▸ THE DATA:
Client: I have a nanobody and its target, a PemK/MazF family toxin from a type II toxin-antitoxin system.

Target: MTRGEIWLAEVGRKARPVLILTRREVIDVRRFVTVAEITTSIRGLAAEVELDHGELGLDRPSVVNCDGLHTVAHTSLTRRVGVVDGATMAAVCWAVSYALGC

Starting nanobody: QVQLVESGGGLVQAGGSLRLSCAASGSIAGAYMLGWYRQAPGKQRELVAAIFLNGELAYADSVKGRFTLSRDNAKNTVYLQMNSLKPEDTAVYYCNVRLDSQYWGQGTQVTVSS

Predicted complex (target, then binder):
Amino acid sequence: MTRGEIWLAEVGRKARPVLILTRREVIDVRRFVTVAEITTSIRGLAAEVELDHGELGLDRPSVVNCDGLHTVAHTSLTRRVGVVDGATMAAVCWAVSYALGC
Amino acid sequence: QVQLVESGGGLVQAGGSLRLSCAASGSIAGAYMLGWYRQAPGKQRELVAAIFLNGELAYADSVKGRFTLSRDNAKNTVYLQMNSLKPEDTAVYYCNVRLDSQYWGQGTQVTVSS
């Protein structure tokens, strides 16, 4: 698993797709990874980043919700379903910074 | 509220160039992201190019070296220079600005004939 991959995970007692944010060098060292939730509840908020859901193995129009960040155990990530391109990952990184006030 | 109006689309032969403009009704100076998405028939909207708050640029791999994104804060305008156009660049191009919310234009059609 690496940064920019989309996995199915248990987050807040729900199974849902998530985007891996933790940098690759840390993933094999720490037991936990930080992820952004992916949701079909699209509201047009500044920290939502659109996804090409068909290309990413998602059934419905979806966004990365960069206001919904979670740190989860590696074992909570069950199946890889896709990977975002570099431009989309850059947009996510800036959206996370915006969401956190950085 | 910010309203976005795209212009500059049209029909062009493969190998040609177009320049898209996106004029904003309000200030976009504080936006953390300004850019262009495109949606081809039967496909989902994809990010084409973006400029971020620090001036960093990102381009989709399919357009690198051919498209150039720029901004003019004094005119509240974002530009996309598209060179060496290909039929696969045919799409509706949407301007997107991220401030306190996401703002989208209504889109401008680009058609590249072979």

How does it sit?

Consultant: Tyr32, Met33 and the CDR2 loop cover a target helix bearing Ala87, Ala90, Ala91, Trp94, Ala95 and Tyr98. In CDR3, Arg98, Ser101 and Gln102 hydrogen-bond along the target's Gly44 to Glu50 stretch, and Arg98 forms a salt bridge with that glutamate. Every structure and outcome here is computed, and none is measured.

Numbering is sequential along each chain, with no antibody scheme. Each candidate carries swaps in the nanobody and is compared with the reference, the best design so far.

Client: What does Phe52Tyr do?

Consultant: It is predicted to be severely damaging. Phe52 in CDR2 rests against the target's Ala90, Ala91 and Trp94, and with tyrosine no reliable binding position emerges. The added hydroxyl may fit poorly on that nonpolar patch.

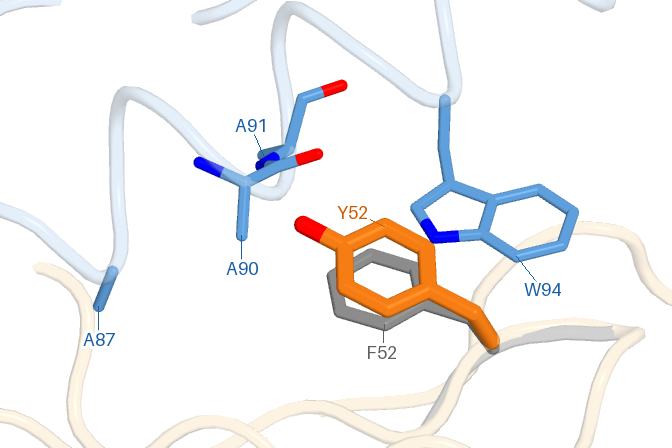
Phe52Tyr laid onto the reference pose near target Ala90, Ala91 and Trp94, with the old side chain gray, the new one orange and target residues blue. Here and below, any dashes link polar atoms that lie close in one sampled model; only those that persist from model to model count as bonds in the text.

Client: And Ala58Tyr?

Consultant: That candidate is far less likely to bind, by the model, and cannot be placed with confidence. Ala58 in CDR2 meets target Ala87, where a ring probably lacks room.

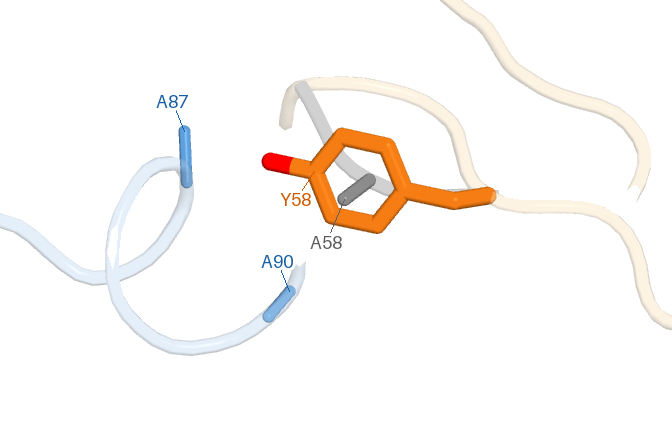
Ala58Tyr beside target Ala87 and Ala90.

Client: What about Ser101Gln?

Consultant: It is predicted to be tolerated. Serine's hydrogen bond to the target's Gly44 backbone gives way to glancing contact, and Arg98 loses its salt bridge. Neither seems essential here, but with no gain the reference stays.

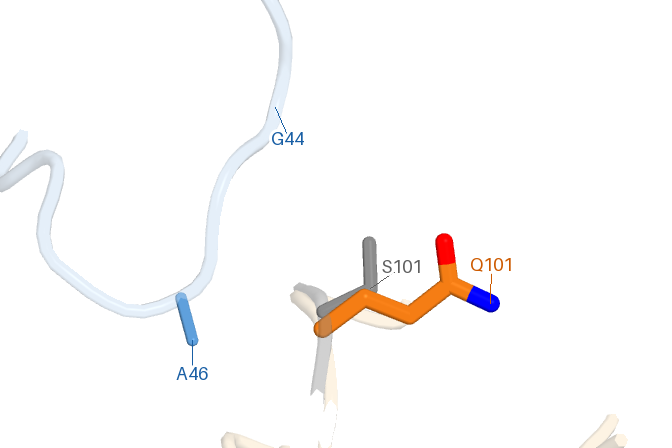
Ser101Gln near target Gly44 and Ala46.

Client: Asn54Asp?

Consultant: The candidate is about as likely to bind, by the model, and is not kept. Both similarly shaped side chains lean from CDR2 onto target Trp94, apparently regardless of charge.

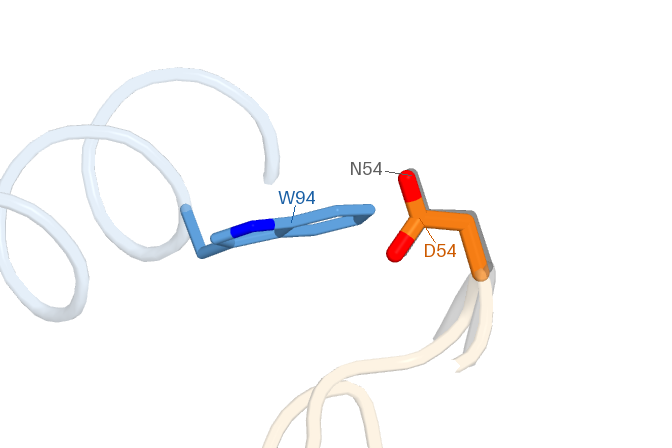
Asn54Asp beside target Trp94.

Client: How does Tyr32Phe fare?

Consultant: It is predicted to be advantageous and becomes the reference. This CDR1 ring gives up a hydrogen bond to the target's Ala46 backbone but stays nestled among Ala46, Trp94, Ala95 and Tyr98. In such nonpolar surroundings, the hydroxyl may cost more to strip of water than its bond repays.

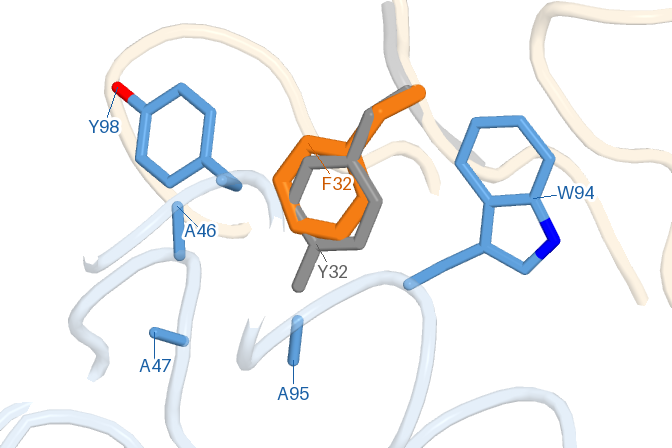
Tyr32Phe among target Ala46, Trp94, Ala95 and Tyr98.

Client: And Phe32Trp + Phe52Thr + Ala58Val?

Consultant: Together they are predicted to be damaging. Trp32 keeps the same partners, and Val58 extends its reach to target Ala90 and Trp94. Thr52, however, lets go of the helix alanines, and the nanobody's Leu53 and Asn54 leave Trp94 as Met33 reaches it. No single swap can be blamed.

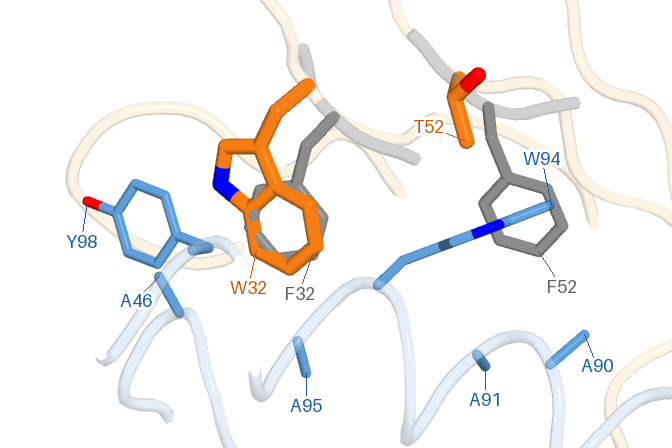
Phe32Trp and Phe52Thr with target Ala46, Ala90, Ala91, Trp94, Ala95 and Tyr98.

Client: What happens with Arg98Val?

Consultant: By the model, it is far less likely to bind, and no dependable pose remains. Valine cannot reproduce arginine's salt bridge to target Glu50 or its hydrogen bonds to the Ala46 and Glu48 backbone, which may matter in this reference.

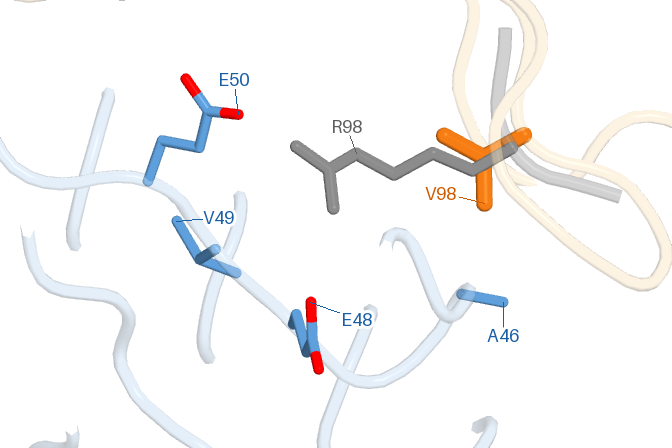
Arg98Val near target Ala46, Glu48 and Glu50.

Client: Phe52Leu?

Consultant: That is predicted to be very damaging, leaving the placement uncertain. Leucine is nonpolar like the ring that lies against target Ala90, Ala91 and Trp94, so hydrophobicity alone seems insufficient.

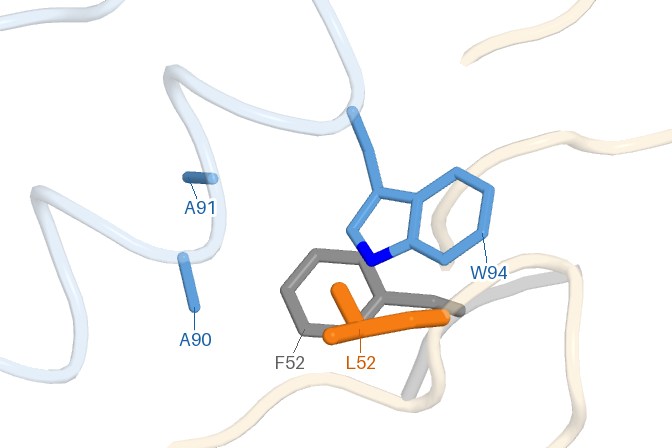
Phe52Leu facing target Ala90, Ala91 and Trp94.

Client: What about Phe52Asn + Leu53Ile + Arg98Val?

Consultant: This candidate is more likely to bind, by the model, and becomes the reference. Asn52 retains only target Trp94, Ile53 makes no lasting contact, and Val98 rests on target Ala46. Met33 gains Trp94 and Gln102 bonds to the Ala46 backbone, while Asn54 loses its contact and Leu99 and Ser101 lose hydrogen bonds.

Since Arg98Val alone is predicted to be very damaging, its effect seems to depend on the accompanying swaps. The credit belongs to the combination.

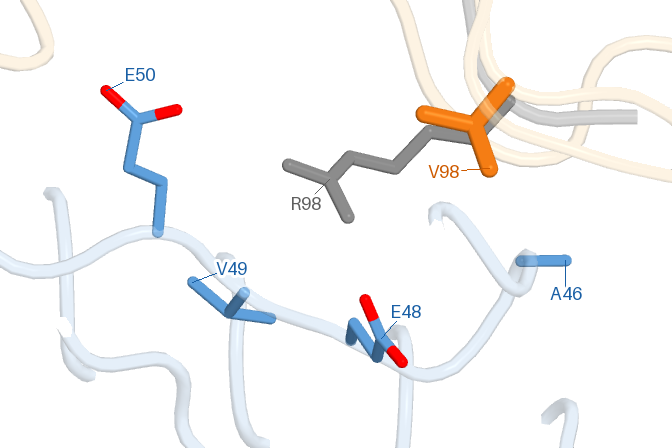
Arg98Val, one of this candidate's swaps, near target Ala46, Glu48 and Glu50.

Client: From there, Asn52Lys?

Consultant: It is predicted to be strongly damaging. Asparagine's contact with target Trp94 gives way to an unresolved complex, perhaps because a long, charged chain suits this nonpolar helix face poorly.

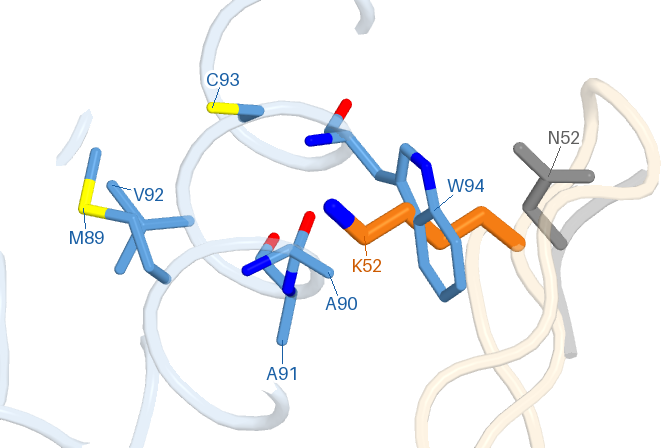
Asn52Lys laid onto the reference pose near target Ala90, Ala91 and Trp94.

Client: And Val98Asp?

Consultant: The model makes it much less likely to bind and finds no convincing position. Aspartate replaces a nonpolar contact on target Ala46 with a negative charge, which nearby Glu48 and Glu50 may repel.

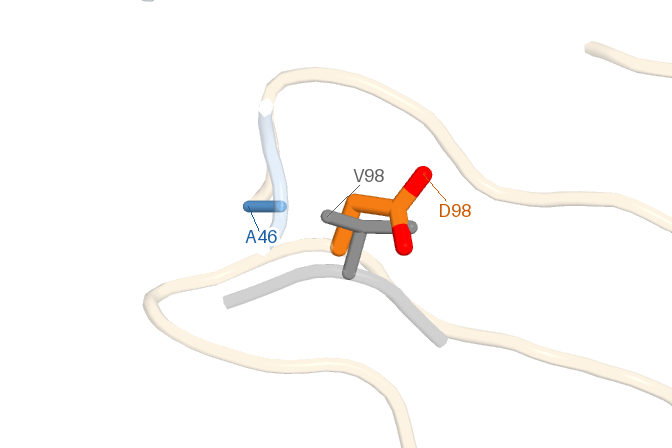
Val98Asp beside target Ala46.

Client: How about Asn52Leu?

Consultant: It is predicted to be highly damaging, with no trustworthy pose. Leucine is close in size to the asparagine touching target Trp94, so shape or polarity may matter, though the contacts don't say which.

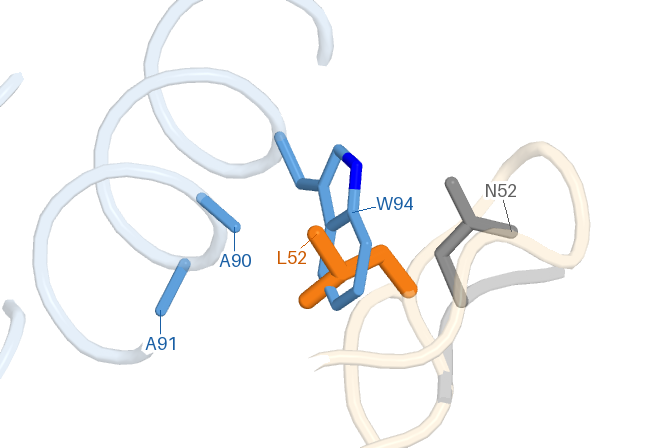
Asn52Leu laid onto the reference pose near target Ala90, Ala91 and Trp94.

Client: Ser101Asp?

▸ PROBLEM STATEMENT: Make an exact copy of every entry above, minus the images.

▸ SOLUTION FOR THIS TASK:
Client: I have a nanobody and its target, a PemK/MazF family toxin from a type II toxin-antitoxin system.

Target: MTRGEIWLAEVGRKARPVLILTRREVIDVRRFVTVAEITTSIRGLAAEVELDHGELGLDRPSVVNCDGLHTVAHTSLTRRVGVVDGATMAAVCWAVSYALGC

Starting nanobody: QVQLVESGGGLVQAGGSLRLSCAASGSIAGAYMLGWYRQAPGKQRELVAAIFLNGELAYADSVKGRFTLSRDNAKNTVYLQMNSLKPEDTAVYYCNVRLDSQYWGQGTQVTVSS

Predicted complex (target, then binder):
Amino acid sequence: MTRGEIWLAEVGRKARPVLILTRREVIDVRRFVTVAEITTSIRGLAAEVELDHGELGLDRPSVVNCDGLHTVAHTSLTRRVGVVDGATMAAVCWAVSYALGC
Amino acid sequence: QVQLVESGGGLVQAGGSLRLSCAASGSIAGAYMLGWYRQAPGKQRELVAAIFLNGELAYADSVKGRFTLSRDNAKNTVYLQMNSLKPEDTAVYYCNVRLDSQYWGQGTQVTVSS
């Protein structure tokens, strides 16, 4: 698993797709990874980043919700379903910074 | 509220160039992201190019070296220079600005004939 991959995970007692944010060098060292939730509840908020859901193995129009960040155990990530391109990952990184006030 | 109006689309032969403009009704100076998405028939909207708050640029791999994104804060305008156009660049191009919310234009059609 690496940064920019989309996995199915248990987050807040729900199974849902998530985007891996933790940098690759840390993933094999720490037991936990930080992820952004992916949701079909699209509201047009500044920290939502659109996804090409068909290309990413998602059934419905979806966004990365960069206001919904979670740190989860590696074992909570069950199946890889896709990977975002570099431009989309850059947009996510800036959206996370915006969401956190950085 | 910010309203976005795209212009500059049209029909062009493969190998040609177009320049898209996106004029904003309000200030976009504080936006953390300004850019262009495109949606081809039967496909989902994809990010084409973006400029971020620090001036960093990102381009989709399919357009690198051919498209150039720029901004003019004094005119509240974002530009996309598209060179060496290909039929696969045919799409509706949407301007997107991220401030306190996401703002989208209504889109401008680009058609590249072979």

How does it sit?

Consultant: Tyr32, Met33 and the CDR2 loop cover a target helix bearing Ala87, Ala90, Ala91, Trp94, Ala95 and Tyr98. In CDR3, Arg98, Ser101 and Gln102 hydrogen-bond along the target's Gly44 to Glu50 stretch, and Arg98 forms a salt bridge with that glutamate. Every structure and outcome here is computed, and none is measured.

Numbering is sequential along each chain, with no antibody scheme. Each candidate carries swaps in the nanobody and is compared with the reference, the best design so far.

Client: What does Phe52Tyr do?

Consultant: It is predicted to be severely damaging. Phe52 in CDR2 rests against the target's Ala90, Ala91 and Trp94, and with tyrosine no reliable binding position emerges. The added hydroxyl may fit poorly on that nonpolar patch.

Phe52Tyr laid onto the reference pose near target Ala90, Ala91 and Trp94, with the old side chain gray, the new one orange and target residues blue. Here and below, any dashes link polar atoms that lie close in one sampled model; only those that persist from model to model count as bonds in the text.

Client: And Ala58Tyr?

Consultant: That candidate is far less likely to bind, by the model, and cannot be placed with confidence. Ala58 in CDR2 meets target Ala87, where a ring probably lacks room.

Ala58Tyr beside target Ala87 and Ala90.

Client: What about Ser101Gln?

Consultant: It is predicted to be tolerated. Serine's hydrogen bond to the target's Gly44 backbone gives way to glancing contact, and Arg98 loses its salt bridge. Neither seems essential here, but with no gain the reference stays.

Ser101Gln near target Gly44 and Ala46.

Client: Asn54Asp?

Consultant: The candidate is about as likely to bind, by the model, and is not kept. Both similarly shaped side chains lean from CDR2 onto target Trp94, apparently regardless of charge.

Asn54Asp beside target Trp94.

Client: How does Tyr32Phe fare?

Consultant: It is predicted to be advantageous and becomes the reference. This CDR1 ring gives up a hydrogen bond to the target's Ala46 backbone but stays nestled among Ala46, Trp94, Ala95 and Tyr98. In such nonpolar surroundings, the hydroxyl may cost more to strip of water than its bond repays.

Tyr32Phe among target Ala46, Trp94, Ala95 and Tyr98.

Client: And Phe32Trp + Phe52Thr + Ala58Val?

Consultant: Together they are predicted to be damaging. Trp32 keeps the same partners, and Val58 extends its reach to target Ala90 and Trp94. Thr52, however, lets go of the helix alanines, and the nanobody's Leu53 and Asn54 leave Trp94 as Met33 reaches it. No single swap can be blamed.

Phe32Trp and Phe52Thr with target Ala46, Ala90, Ala91, Trp94, Ala95 and Tyr98.

Client: What happens with Arg98Val?

Consultant: By the model, it is far less likely to bind, and no dependable pose remains. Valine cannot reproduce arginine's salt bridge to target Glu50 or its hydrogen bonds to the Ala46 and Glu48 backbone, which may matter in this reference.

Arg98Val near target Ala46, Glu48 and Glu50.

Client: Phe52Leu?

Consultant: That is predicted to be very damaging, leaving the placement uncertain. Leucine is nonpolar like the ring that lies against target Ala90, Ala91 and Trp94, so hydrophobicity alone seems insufficient.

Phe52Leu facing target Ala90, Ala91 and Trp94.

Client: What about Phe52Asn + Leu53Ile + Arg98Val?

Consultant: This candidate is more likely to bind, by the model, and becomes the reference. Asn52 retains only target Trp94, Ile53 makes no lasting contact, and Val98 rests on target Ala46. Met33 gains Trp94 and Gln102 bonds to the Ala46 backbone, while Asn54 loses its contact and Leu99 and Ser101 lose hydrogen bonds.

Since Arg98Val alone is predicted to be very damaging, its effect seems to depend on the accompanying swaps. The credit belongs to the combination.

Arg98Val, one of this candidate's swaps, near target Ala46, Glu48 and Glu50.

Client: From there, Asn52Lys?

Consultant: It is predicted to be strongly damaging. Asparagine's contact with target Trp94 gives way to an unresolved complex, perhaps because a long, charged chain suits this nonpolar helix face poorly.

Asn52Lys laid onto the reference pose near target Ala90, Ala91 and Trp94.

Client: And Val98Asp?

Consultant: The model makes it much less likely to bind and finds no convincing position. Aspartate replaces a nonpolar contact on target Ala46 with a negative charge, which nearby Glu48 and Glu50 may repel.

Val98Asp beside target Ala46.

Client: How about Asn52Leu?

Consultant: It is predicted to be highly damaging, with no trustworthy pose. Leucine is close in size to the asparagine touching target Trp94, so shape or polarity may matter, though the contacts don't say which.

Asn52Leu laid onto the reference pose near target Ala90, Ala91 and Trp94.

Client: Ser101Asp?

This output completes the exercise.